** PROBLEM DETAILS **
Go to the line containing "Every structure and" in the records below and print it and every following line exactly, on through the line containing "## E31Q and A60E", then stop.

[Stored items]
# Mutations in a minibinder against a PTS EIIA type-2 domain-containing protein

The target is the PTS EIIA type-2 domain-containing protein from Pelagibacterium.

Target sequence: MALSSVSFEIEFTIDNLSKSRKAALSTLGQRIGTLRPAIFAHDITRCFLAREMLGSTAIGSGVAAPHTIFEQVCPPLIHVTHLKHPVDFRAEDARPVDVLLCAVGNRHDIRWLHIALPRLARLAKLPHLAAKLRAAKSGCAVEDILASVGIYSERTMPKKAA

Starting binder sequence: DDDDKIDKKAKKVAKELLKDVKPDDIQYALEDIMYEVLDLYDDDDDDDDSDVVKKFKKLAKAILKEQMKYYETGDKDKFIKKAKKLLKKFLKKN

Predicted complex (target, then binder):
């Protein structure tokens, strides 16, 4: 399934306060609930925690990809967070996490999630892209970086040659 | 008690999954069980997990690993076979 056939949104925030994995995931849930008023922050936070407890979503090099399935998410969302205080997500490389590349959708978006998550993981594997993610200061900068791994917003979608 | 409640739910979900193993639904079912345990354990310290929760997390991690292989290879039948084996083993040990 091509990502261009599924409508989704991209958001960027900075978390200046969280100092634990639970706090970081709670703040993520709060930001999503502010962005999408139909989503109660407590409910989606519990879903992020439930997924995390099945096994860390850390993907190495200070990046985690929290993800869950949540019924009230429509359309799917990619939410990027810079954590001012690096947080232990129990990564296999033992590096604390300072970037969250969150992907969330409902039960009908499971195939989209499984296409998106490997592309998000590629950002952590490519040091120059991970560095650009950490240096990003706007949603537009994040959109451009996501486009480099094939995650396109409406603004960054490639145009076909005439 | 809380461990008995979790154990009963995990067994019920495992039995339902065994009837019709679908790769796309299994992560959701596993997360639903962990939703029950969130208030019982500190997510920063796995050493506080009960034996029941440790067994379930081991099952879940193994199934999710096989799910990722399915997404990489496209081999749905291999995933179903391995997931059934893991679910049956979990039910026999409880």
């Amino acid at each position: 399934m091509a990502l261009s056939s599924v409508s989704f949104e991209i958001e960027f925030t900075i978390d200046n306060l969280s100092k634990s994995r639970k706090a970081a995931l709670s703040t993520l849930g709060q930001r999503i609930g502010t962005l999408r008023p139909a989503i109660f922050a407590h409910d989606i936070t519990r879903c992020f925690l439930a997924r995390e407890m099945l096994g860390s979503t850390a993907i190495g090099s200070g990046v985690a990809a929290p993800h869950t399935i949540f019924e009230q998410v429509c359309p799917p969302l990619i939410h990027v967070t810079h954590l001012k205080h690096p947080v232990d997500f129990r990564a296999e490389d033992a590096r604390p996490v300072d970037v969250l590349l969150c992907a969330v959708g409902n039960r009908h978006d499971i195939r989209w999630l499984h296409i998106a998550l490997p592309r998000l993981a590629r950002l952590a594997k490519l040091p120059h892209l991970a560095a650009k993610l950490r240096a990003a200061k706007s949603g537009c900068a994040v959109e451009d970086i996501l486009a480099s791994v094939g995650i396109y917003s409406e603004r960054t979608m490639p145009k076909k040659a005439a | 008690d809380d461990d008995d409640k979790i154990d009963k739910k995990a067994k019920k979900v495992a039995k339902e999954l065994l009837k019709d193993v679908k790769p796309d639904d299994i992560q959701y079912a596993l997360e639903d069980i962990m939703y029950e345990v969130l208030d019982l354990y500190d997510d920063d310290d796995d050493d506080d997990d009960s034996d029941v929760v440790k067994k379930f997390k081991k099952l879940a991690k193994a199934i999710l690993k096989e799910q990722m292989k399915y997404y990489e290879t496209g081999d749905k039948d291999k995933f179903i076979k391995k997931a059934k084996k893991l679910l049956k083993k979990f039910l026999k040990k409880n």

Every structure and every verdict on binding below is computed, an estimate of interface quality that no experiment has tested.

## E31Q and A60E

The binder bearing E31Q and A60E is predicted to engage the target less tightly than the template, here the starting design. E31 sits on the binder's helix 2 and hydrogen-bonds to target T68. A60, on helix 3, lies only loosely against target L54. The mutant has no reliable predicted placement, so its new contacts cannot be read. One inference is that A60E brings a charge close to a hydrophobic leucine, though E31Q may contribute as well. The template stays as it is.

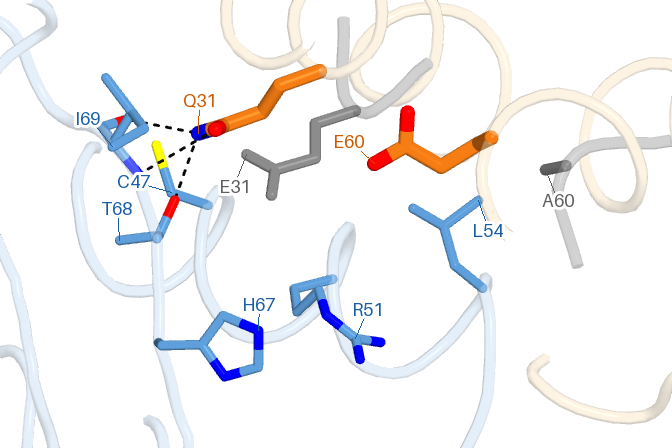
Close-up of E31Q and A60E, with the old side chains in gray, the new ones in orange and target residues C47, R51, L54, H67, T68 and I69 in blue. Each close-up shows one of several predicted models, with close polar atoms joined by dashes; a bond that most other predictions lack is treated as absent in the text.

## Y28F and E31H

** SOLUTION FOR THIS PROBLEM **
Every structure and every verdict on binding below is computed, an estimate of interface quality that no experiment has tested.

## E31Q and A60E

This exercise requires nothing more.